What is expected. There is material below. Print exactly the lines starting at the line with "M73N is shown" and ending at the line with "Round two combined", ends included, and no others.

—————

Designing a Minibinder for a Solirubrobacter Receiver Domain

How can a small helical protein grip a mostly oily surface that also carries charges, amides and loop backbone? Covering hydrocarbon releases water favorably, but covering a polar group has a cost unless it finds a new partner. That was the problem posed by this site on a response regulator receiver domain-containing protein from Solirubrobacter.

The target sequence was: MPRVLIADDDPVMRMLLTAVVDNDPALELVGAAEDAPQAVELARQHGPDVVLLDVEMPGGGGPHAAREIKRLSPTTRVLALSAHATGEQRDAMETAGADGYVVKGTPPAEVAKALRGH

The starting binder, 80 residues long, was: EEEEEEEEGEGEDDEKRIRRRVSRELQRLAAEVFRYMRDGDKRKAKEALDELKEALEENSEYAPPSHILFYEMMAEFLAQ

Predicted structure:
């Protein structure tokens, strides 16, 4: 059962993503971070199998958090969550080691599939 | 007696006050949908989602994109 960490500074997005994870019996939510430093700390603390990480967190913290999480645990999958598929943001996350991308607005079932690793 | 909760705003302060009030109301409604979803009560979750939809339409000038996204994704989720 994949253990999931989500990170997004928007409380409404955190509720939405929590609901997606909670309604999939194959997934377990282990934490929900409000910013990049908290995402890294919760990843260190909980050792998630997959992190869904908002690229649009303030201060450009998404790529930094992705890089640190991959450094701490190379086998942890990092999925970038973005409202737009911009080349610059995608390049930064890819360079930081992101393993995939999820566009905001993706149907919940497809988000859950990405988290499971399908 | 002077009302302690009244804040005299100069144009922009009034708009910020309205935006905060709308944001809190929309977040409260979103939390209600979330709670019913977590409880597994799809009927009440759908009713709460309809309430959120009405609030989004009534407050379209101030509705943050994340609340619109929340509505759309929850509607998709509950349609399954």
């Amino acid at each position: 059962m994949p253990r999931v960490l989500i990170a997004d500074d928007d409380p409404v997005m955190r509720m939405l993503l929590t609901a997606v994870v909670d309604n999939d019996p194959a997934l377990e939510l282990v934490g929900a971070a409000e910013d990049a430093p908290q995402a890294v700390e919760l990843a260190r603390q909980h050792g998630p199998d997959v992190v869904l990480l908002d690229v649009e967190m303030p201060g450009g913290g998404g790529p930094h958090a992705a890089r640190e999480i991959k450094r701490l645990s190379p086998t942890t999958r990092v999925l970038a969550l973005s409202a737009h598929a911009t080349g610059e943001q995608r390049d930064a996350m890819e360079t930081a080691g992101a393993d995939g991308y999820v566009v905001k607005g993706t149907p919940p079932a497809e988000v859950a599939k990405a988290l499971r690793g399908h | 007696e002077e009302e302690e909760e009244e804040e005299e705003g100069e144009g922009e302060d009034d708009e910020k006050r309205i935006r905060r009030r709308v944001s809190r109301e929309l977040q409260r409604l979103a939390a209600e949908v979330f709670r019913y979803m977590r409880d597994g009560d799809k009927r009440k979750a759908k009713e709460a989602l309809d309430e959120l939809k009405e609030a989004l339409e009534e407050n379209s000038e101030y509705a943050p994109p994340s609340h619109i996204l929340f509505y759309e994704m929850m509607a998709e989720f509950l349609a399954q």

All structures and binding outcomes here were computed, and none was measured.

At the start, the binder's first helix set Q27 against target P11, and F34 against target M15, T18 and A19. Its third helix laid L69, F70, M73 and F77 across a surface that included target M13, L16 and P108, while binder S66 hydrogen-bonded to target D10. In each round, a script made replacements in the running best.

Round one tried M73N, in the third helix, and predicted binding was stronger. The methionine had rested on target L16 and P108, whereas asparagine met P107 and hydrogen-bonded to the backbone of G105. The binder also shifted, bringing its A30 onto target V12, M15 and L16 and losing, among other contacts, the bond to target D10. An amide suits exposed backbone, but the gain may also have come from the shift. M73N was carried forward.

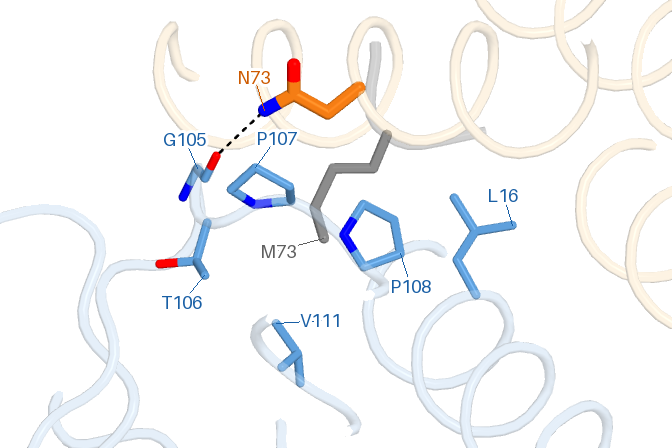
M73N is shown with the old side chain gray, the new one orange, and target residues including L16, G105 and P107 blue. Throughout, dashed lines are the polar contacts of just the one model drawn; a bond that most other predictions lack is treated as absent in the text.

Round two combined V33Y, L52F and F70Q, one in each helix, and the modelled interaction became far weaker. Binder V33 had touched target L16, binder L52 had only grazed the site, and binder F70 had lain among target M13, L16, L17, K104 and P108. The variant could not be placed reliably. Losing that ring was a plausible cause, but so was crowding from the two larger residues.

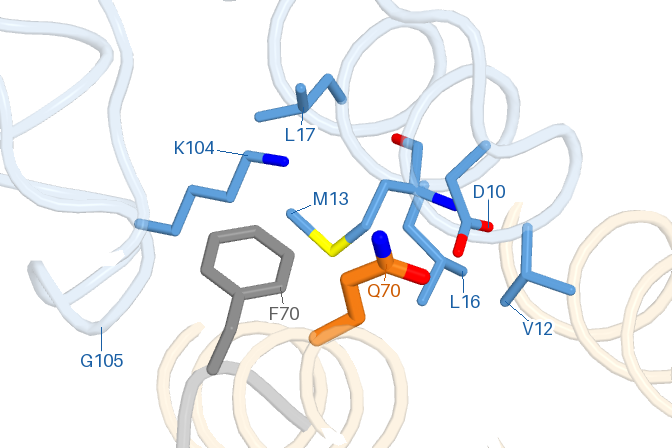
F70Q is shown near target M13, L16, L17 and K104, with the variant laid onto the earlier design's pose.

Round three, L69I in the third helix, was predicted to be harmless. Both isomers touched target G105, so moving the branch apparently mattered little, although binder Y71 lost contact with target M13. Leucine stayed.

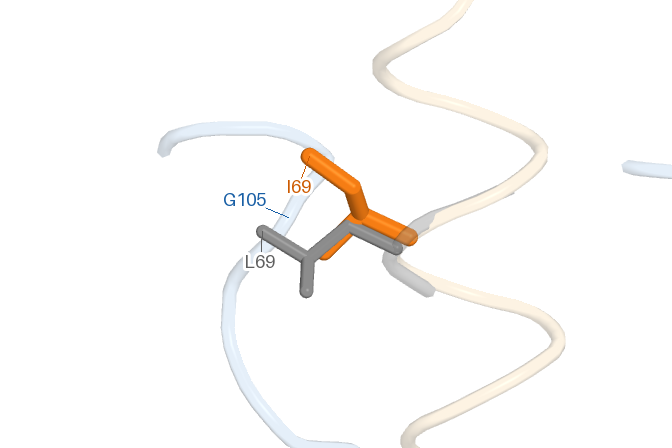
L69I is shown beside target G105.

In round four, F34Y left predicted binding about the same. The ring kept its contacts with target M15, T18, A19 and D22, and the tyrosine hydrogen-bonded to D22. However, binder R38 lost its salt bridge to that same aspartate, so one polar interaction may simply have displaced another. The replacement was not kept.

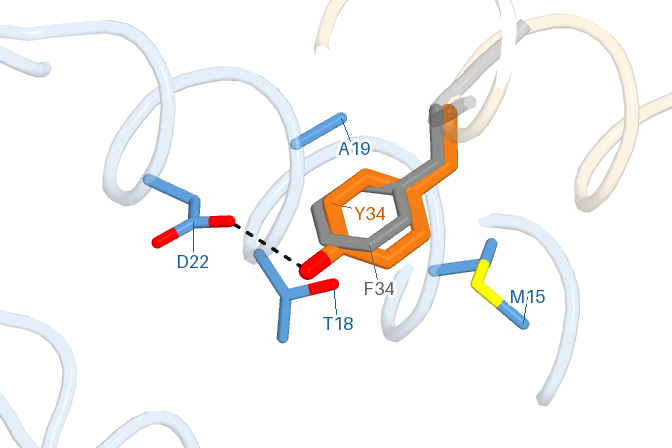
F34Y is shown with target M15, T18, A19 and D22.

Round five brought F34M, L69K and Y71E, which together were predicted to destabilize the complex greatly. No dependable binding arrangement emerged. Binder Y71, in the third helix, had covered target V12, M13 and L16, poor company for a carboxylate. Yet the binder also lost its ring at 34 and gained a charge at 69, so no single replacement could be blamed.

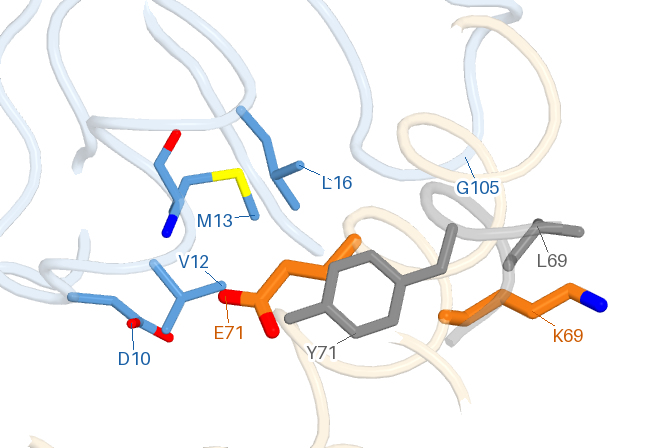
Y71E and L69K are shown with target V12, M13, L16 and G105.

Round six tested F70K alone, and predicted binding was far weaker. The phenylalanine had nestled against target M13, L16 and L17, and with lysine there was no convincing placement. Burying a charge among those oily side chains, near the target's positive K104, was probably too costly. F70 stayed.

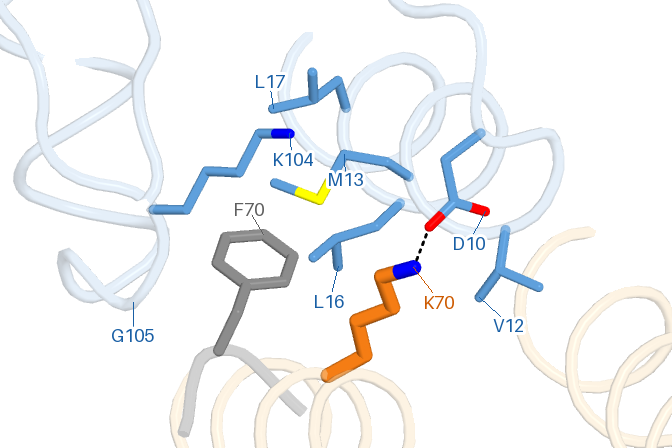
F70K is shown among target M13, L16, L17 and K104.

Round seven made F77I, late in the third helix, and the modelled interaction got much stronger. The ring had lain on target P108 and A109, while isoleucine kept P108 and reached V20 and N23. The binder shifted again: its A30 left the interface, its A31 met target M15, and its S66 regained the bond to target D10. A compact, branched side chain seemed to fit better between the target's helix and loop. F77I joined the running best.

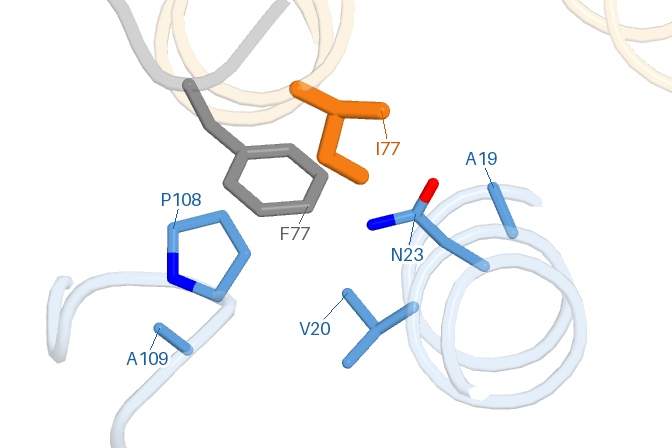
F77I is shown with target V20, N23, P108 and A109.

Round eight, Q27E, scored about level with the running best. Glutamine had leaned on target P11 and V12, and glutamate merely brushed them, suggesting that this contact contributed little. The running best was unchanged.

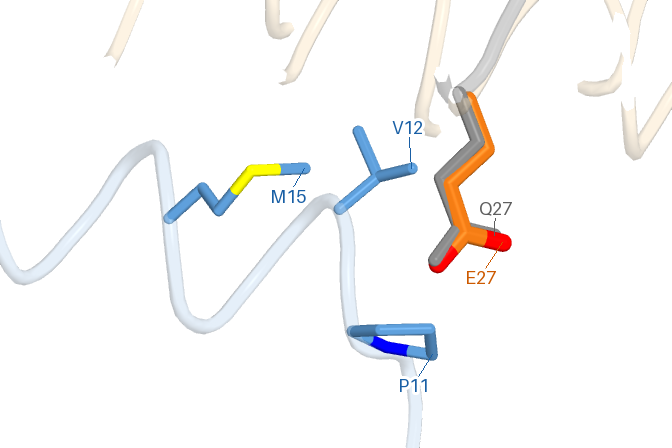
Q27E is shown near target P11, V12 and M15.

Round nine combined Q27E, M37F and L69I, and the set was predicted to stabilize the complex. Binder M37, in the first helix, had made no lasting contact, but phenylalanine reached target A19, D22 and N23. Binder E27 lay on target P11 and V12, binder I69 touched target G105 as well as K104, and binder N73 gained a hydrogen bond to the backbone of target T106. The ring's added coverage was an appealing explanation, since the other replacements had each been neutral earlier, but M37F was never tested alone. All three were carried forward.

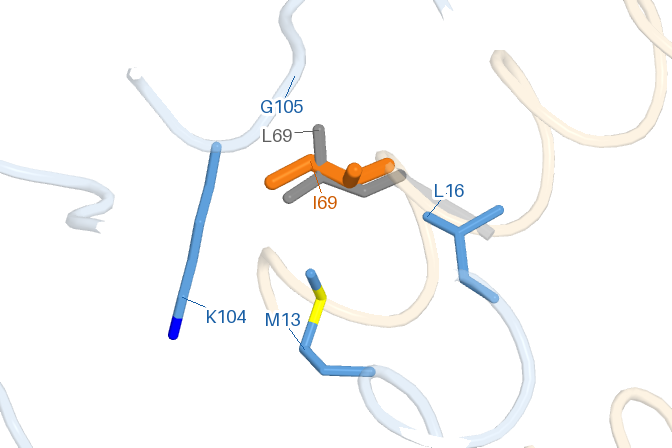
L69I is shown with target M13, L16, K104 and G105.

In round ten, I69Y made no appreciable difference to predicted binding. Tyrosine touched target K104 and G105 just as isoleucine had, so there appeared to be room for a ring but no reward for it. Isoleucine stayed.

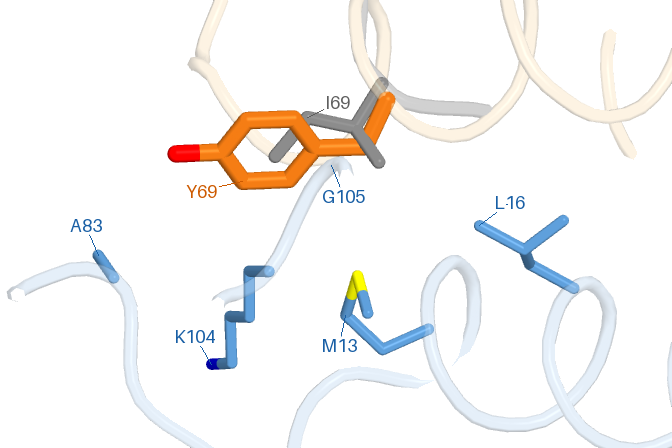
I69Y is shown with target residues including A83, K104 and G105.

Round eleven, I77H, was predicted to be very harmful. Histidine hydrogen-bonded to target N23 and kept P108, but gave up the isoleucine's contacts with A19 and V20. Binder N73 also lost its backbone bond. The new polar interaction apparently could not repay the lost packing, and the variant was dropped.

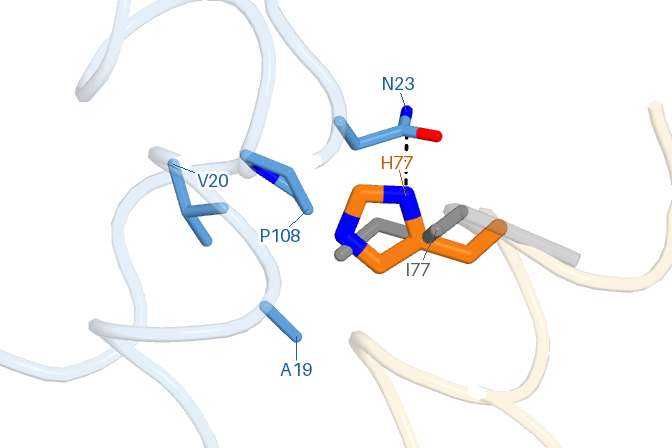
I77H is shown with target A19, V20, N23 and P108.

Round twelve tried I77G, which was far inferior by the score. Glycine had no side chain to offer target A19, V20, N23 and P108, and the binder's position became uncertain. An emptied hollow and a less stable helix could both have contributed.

—————

Problem solution.
M73N is shown with the old side chain gray, the new one orange, and target residues including L16, G105 and P107 blue. Throughout, dashed lines are the polar contacts of just the one model drawn; a bond that most other predictions lack is treated as absent in the text.

Round two combined V33Y, L52F and F70Q, one in each helix, and the modelled interaction became far weaker. Binder V33 had touched target L16, binder L52 had only grazed the site, and binder F70 had lain among target M13, L16, L17, K104 and P108. The variant could not be placed reliably. Losing that ring was a plausible cause, but so was crowding from the two larger residues.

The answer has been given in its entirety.